BEERSE, Belgio, March 9, 2011/PRNewswire/ -- Janssen-Cilag International NV ha annunciato oggi che lo XEPLION(R)
(paliperidone palmitato), un antipsicotico iniettabile a lunga azione con
somministrazione mensile, è stato approvato dalla Commissione Europea per la
cura della schizofrenia.



La schizofrenia è relativamente diffusa e la sua prevalenza è simile in
tutto il mondo. Si ritiene che 1 persona su 100 rischi di soffrire di
schizofrenia nel corso della vita e l'incidenza sembra essere la stessa per
gli uomini e le donne fino all'età di 60 anni. [1] La schizofrenia è una
malattia mentale devastante sia per il paziente, sia per i suoi familiari e
amici, poiché ostacola seriamente nel malato la capacità di pensare
chiaramente, di relazionarsi con gli altri e di comportarsi in modo adeguato
all'interno della società. Sebbene non esista una cura, molte persone affette
da questo disturbo reagiscono bene ai farmaci antipsicotici, sui quali si
basa la cura della schizofrenia.



Le ricadute possono tuttavia avere un effetto terribile sulla vita dei
pazienti e delle loro famiglie.
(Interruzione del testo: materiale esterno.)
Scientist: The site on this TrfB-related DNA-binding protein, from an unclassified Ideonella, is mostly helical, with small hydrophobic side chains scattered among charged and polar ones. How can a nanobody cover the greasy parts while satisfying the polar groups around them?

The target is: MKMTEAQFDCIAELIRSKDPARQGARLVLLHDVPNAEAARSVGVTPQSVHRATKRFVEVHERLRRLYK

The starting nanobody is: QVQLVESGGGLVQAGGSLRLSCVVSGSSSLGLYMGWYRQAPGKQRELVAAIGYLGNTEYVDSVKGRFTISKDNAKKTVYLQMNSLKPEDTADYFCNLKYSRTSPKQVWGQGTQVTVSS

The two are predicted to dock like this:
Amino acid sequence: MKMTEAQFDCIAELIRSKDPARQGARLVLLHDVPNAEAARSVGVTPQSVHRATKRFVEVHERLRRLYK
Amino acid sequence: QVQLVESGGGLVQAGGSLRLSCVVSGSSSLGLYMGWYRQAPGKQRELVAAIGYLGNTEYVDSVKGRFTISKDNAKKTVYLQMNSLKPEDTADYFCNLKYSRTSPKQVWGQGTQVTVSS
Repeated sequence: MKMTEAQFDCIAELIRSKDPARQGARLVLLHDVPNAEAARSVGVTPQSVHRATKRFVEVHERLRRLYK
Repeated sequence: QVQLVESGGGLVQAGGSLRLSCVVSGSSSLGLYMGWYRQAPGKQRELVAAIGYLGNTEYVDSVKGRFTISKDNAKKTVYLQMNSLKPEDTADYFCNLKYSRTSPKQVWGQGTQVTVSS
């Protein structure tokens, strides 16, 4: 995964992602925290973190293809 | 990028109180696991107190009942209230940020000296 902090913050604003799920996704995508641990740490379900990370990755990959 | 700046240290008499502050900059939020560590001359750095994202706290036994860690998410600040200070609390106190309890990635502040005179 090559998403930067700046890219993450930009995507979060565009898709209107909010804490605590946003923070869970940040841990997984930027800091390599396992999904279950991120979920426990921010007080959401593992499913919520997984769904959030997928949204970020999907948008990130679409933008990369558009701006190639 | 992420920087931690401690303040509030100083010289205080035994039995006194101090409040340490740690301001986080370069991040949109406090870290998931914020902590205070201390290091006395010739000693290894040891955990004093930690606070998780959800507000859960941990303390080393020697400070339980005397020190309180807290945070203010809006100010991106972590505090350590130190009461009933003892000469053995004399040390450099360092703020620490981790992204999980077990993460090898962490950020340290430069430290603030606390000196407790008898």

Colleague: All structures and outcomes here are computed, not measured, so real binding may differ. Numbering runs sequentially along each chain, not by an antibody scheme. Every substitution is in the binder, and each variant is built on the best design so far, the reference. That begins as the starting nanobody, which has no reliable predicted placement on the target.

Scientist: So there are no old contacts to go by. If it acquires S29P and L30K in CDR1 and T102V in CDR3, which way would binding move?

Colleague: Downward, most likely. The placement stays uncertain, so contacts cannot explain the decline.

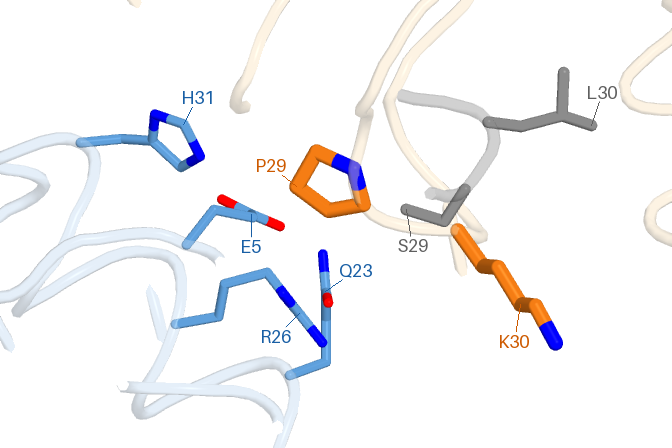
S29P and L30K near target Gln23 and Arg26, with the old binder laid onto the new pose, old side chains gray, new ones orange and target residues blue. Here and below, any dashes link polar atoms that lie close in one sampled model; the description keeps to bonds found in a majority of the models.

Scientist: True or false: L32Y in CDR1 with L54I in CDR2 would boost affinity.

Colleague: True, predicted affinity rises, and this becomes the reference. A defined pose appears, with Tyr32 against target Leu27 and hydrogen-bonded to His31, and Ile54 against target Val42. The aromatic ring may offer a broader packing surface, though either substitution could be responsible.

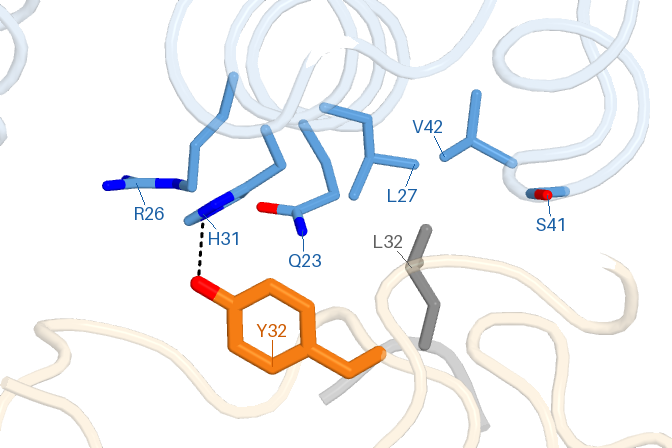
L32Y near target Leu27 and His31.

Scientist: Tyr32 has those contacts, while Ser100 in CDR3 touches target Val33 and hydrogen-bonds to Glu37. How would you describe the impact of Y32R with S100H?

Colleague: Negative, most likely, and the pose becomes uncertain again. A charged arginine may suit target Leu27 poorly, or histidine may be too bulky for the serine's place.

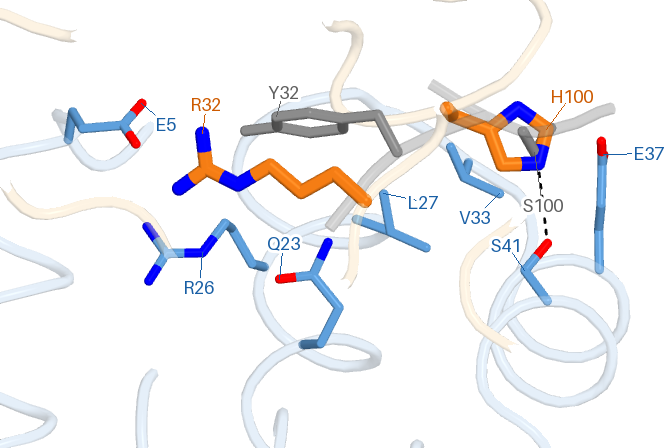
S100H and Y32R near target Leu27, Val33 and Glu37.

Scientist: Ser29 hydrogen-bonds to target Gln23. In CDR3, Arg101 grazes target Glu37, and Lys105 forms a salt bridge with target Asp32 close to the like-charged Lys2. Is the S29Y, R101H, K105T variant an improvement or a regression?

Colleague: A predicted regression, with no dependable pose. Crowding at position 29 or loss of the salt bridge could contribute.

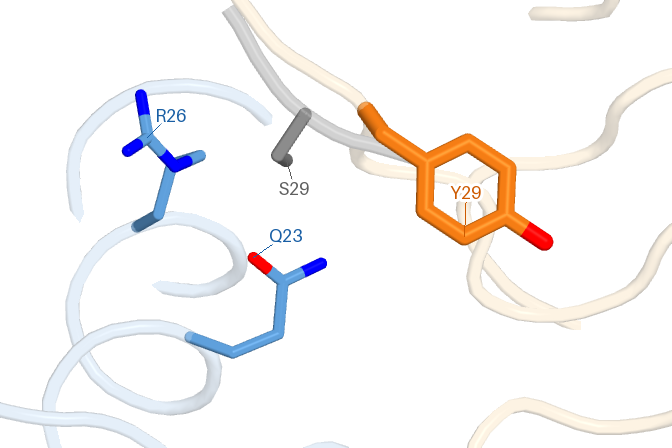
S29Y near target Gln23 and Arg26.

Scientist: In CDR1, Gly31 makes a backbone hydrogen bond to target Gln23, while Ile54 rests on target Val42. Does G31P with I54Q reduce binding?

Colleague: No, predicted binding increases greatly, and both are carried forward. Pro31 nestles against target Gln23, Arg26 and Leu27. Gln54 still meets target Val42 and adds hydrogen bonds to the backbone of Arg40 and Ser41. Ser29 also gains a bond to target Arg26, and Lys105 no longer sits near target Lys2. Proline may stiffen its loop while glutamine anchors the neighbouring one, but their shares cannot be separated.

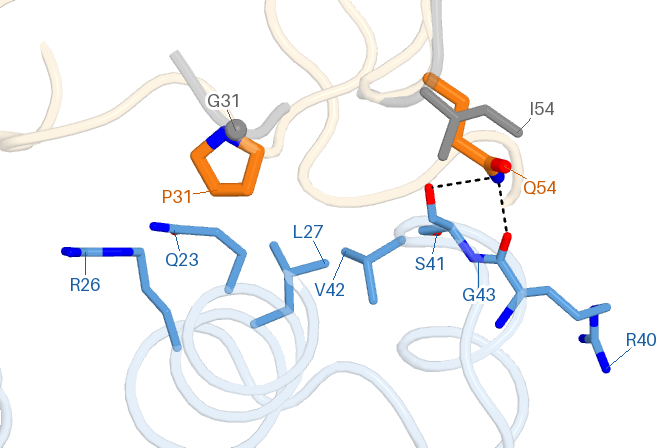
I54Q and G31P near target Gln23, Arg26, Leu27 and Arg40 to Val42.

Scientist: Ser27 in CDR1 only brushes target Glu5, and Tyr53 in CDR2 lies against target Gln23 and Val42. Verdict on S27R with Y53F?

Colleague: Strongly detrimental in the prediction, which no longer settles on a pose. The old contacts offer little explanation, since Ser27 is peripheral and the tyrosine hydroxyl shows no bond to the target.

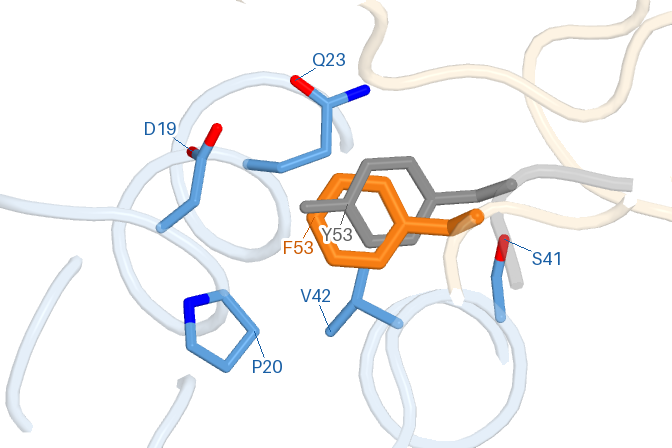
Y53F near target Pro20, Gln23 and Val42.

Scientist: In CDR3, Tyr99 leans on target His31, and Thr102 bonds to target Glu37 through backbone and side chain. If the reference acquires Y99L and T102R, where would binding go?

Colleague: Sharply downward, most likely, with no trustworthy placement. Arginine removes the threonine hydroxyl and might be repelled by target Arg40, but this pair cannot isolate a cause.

Le frequenti ricadute e i ricoveri
ospedalieri possono aumentare l'isolamento del malato e rendergli ancora più
difficile trovare e conservare un posto di lavoro.[2],[3],[4],[5],[6] La
prevenzione di future ricadute è un obiettivo fondamentale della terapia e il
raggiungimento di un risultato ottimale è più probabile nei pazienti che
ricevono cure costanti.[7],[8]



I malati di schizofrenia che non rispettano la terapia sono fino a cinque
volte più esposti alle ricadute rispetto a coloro che si attengono e
proseguono la terapia, il che aumenta notevolmente la probabilità di
ricovero[9] e, a sua volta, il costo complessivo della cura.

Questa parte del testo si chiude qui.